## Problem statement
Transcribe the lines below exactly, beginning with the line that holds "User: Does the" and ending with the final line, both included. Pictures are to be left out.

## Provided data
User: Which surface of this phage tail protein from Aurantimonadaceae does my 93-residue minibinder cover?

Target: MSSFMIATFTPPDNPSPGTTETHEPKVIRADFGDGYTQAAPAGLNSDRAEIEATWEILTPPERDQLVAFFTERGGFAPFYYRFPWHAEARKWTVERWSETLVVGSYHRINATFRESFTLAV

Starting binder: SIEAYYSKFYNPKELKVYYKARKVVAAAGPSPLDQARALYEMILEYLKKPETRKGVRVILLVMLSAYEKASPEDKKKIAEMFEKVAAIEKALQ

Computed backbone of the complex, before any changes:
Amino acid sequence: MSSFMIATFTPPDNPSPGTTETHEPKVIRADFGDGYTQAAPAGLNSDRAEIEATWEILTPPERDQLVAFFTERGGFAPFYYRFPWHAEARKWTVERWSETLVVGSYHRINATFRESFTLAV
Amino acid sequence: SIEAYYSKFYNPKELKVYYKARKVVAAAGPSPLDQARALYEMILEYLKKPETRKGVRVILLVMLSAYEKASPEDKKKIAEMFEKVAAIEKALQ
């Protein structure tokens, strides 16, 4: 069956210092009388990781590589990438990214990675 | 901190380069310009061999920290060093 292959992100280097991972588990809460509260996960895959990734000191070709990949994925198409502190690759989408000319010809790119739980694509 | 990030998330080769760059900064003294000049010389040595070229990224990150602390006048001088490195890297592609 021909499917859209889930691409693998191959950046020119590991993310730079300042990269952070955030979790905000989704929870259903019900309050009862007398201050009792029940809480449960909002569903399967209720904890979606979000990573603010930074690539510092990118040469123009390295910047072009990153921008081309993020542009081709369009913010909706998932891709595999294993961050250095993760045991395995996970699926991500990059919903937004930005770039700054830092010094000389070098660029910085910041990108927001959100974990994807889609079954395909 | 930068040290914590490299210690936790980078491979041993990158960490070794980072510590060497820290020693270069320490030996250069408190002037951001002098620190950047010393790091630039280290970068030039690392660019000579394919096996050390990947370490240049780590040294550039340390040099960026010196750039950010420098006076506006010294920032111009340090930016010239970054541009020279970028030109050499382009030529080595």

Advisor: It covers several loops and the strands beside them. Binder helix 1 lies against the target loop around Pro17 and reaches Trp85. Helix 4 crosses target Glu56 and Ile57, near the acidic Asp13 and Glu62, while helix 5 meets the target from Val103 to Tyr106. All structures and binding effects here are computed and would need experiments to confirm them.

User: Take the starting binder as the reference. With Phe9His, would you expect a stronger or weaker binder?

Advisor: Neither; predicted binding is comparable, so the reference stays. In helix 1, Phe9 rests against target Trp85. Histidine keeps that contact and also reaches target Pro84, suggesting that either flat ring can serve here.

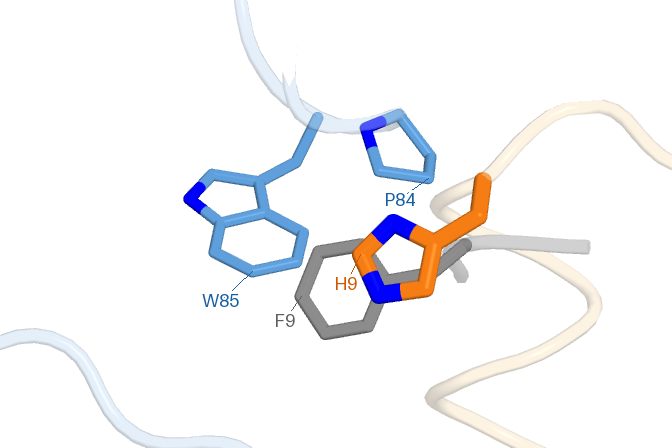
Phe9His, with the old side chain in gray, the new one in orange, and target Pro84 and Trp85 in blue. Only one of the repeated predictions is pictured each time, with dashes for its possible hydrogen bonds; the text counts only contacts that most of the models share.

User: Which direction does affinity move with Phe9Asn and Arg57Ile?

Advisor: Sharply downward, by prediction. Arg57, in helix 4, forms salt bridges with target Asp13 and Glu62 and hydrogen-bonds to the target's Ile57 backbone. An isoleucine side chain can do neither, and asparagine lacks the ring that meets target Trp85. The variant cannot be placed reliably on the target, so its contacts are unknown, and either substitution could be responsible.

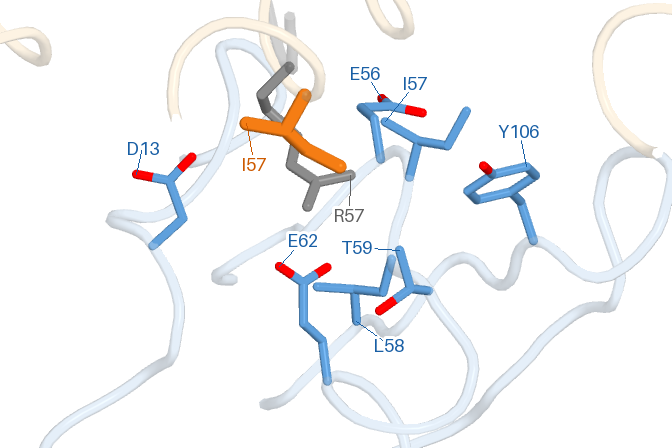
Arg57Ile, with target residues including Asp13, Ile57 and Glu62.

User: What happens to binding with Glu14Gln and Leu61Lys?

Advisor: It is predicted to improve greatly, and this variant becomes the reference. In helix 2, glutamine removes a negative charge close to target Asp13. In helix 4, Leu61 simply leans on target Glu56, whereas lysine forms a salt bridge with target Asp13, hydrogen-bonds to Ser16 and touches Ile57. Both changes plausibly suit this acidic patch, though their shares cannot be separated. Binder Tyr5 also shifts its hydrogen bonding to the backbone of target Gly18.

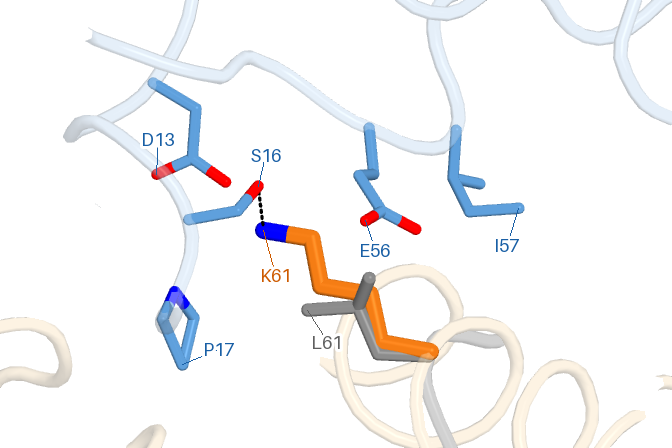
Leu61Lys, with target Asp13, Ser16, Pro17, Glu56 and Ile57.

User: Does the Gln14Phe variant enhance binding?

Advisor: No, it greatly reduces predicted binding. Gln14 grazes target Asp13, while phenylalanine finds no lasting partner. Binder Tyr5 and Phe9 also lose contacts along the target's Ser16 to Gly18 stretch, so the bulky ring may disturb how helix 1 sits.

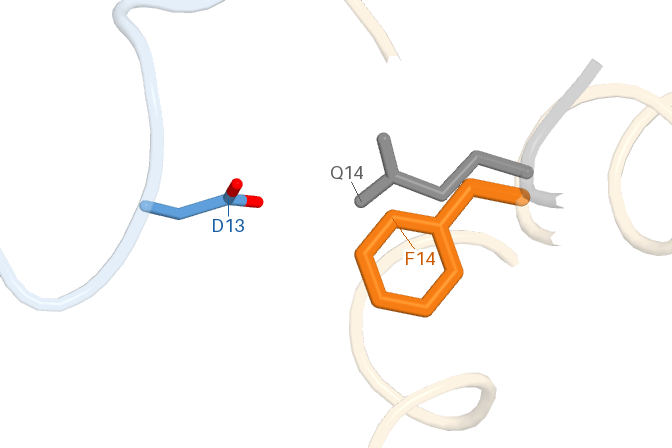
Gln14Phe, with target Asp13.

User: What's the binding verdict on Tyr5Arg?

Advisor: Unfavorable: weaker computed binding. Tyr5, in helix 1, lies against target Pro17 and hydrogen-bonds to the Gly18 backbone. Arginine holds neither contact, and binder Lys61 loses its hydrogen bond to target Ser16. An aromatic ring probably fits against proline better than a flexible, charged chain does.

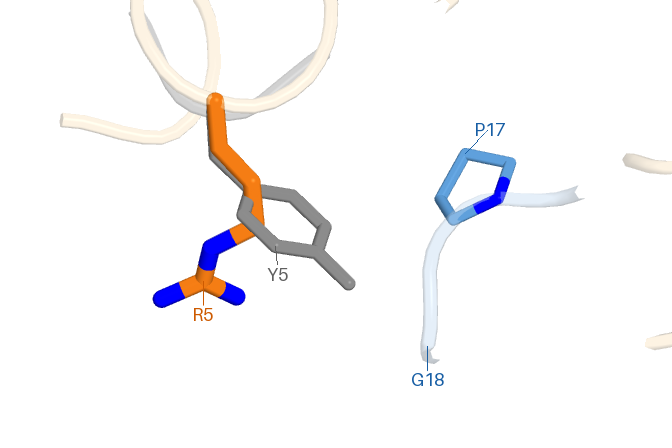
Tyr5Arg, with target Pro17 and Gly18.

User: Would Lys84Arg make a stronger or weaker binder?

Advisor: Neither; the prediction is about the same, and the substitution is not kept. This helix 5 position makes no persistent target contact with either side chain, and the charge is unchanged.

## Output below
User: Does the Gln14Phe variant enhance binding?

Advisor: No, it greatly reduces predicted binding. Gln14 grazes target Asp13, while phenylalanine finds no lasting partner. Binder Tyr5 and Phe9 also lose contacts along the target's Ser16 to Gly18 stretch, so the bulky ring may disturb how helix 1 sits.

Gln14Phe, with target Asp13.

User: What's the binding verdict on Tyr5Arg?

Advisor: Unfavorable: weaker computed binding. Tyr5, in helix 1, lies against target Pro17 and hydrogen-bonds to the Gly18 backbone. Arginine holds neither contact, and binder Lys61 loses its hydrogen bond to target Ser16. An aromatic ring probably fits against proline better than a flexible, charged chain does.

Tyr5Arg, with target Pro17 and Gly18.

User: Would Lys84Arg make a stronger or weaker binder?

Advisor: Neither; the prediction is about the same, and the substitution is not kept. This helix 5 position makes no persistent target contact with either side chain, and the charge is unchanged.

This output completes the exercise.